■ **Given data**
----

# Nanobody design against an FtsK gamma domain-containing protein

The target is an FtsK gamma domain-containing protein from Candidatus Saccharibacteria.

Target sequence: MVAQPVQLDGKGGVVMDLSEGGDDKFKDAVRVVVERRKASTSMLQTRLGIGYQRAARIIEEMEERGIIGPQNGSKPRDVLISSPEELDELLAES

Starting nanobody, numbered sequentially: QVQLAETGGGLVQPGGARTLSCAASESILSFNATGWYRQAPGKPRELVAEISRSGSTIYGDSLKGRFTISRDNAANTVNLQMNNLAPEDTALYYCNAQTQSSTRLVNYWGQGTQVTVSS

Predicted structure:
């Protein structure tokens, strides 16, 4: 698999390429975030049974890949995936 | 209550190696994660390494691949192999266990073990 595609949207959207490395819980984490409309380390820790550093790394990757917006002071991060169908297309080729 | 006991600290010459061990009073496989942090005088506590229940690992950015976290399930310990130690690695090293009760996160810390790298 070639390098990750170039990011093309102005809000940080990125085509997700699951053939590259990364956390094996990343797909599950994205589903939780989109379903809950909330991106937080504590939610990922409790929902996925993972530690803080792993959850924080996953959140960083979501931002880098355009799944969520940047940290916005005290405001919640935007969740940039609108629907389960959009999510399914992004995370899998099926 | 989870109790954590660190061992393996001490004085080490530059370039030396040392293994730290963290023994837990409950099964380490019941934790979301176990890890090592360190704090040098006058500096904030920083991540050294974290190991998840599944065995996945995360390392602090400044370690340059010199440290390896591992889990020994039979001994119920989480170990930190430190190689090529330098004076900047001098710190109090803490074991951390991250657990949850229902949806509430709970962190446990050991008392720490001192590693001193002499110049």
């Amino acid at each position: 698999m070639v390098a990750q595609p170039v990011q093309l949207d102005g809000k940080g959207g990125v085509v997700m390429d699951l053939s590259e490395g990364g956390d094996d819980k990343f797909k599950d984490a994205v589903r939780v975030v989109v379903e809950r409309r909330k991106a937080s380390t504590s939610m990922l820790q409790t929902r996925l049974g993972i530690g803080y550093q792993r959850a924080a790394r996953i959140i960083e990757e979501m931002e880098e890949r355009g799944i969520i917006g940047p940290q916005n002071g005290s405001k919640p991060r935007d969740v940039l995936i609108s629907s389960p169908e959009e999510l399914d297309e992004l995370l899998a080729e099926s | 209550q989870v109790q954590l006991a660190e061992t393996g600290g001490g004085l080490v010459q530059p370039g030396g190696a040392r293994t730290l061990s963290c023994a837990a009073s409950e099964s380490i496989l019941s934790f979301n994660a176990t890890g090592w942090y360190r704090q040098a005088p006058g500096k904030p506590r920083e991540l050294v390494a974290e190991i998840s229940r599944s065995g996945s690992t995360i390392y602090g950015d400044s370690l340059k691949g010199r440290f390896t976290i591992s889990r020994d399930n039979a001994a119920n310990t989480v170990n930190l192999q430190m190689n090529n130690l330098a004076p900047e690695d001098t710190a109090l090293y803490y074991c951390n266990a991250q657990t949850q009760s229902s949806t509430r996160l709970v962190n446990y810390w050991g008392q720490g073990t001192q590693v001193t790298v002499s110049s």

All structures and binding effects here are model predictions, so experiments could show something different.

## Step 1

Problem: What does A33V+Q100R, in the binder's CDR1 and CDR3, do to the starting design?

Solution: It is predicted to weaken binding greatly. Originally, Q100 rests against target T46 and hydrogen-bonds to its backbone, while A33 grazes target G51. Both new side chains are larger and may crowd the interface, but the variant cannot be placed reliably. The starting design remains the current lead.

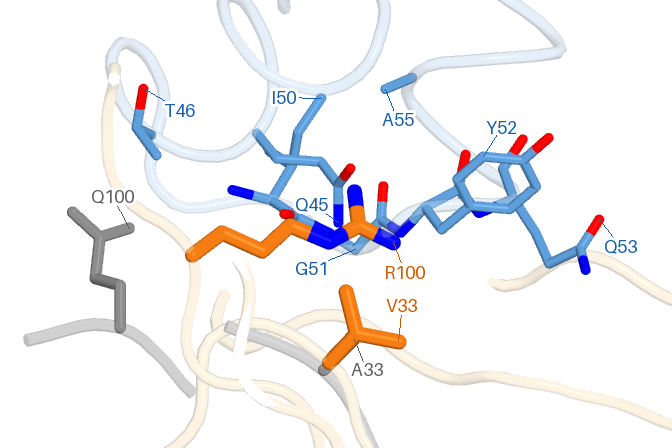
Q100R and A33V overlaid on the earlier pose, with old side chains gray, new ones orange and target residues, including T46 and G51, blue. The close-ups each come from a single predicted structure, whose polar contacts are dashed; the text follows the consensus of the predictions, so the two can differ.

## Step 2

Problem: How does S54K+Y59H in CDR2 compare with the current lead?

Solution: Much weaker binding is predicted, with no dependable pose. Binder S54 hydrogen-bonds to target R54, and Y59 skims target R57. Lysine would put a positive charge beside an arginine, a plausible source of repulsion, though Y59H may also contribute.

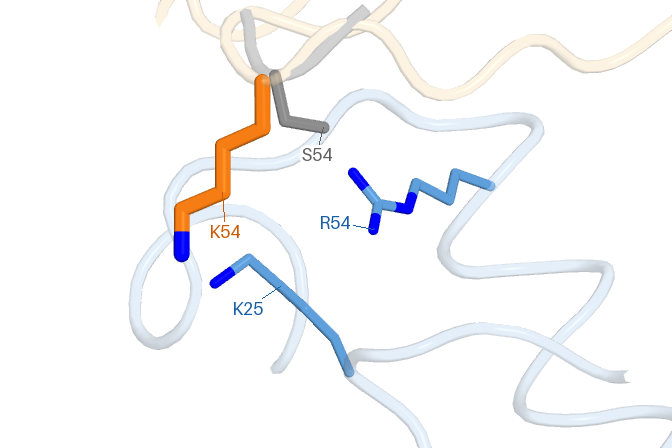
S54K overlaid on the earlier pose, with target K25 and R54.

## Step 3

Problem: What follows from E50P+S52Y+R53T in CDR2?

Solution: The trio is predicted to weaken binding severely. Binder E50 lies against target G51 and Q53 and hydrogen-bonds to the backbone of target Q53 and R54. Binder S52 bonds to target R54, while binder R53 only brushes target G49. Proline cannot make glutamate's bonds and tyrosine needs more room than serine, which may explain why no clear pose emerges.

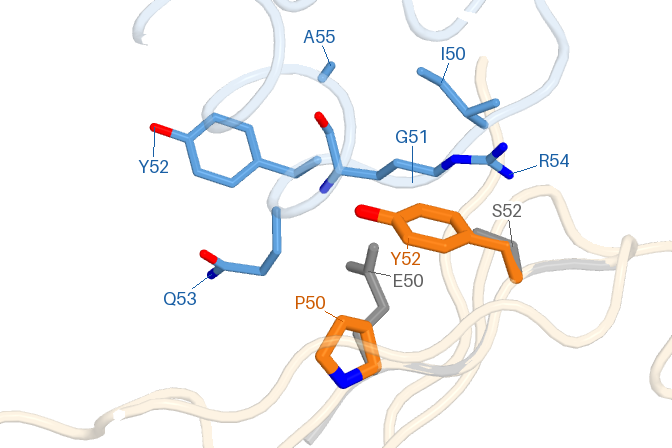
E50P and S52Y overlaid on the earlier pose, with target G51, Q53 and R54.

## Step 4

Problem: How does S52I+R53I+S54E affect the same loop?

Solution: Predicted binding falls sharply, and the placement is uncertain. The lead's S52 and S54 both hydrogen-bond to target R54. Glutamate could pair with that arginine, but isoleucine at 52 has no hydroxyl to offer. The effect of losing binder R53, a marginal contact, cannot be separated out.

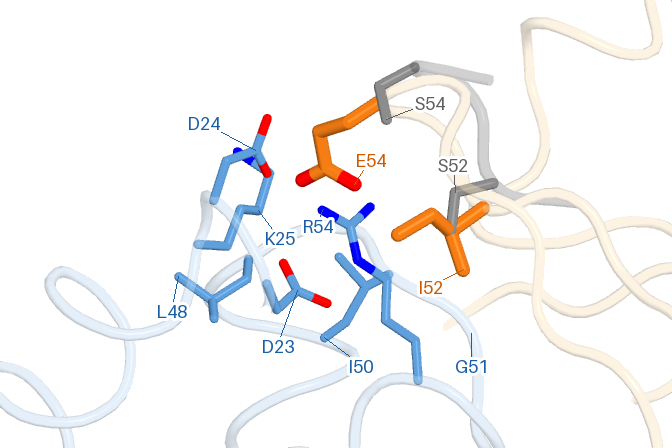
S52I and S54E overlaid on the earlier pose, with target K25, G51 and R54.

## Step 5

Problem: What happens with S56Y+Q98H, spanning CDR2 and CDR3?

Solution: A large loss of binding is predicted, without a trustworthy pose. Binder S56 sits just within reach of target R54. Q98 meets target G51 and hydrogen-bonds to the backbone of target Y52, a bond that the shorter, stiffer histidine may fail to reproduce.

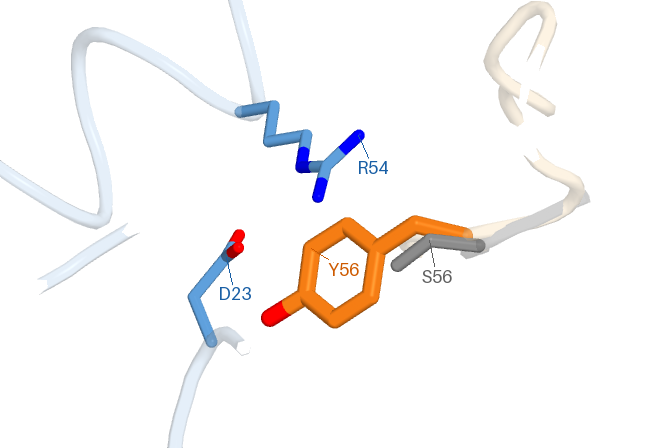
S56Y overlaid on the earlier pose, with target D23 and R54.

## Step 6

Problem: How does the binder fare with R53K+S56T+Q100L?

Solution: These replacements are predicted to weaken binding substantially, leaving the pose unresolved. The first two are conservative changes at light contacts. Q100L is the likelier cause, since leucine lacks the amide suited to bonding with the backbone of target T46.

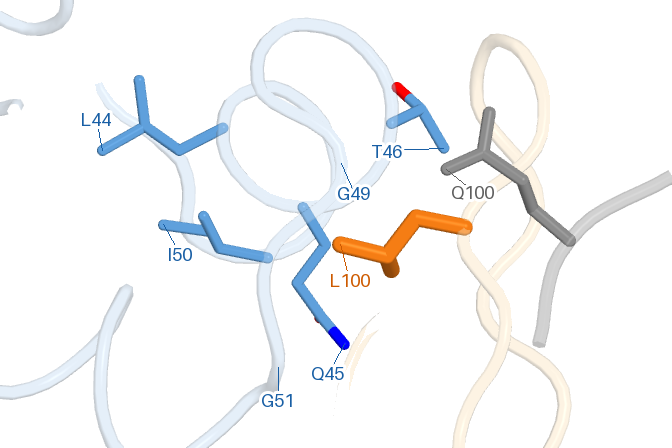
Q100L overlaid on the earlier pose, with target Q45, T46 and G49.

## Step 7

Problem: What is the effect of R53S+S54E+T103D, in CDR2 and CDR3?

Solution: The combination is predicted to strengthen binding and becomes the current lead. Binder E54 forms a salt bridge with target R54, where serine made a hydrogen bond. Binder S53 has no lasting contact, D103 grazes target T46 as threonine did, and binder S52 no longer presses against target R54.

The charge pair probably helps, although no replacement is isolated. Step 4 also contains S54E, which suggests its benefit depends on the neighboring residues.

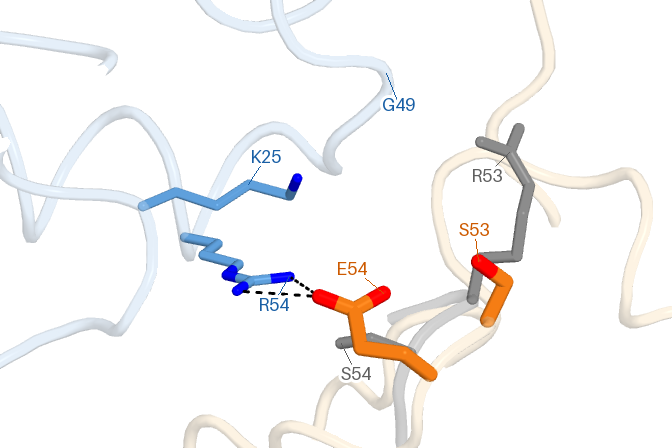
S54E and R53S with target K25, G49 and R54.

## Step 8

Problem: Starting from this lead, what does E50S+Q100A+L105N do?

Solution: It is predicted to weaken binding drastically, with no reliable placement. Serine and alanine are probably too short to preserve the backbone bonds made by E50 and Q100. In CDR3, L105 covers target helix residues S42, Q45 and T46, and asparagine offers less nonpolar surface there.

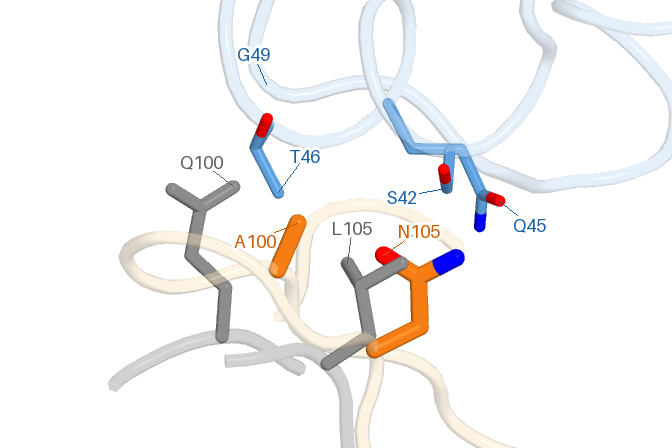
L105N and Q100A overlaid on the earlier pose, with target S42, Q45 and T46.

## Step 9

----

■ **Task prompt**
Copy each line in the entries above where the word "domain" shows up.

■ **Expected answer**
# Nanobody design against an FtsK gamma domain-containing protein
The target is an FtsK gamma domain-containing protein from Candidatus Saccharibacteria.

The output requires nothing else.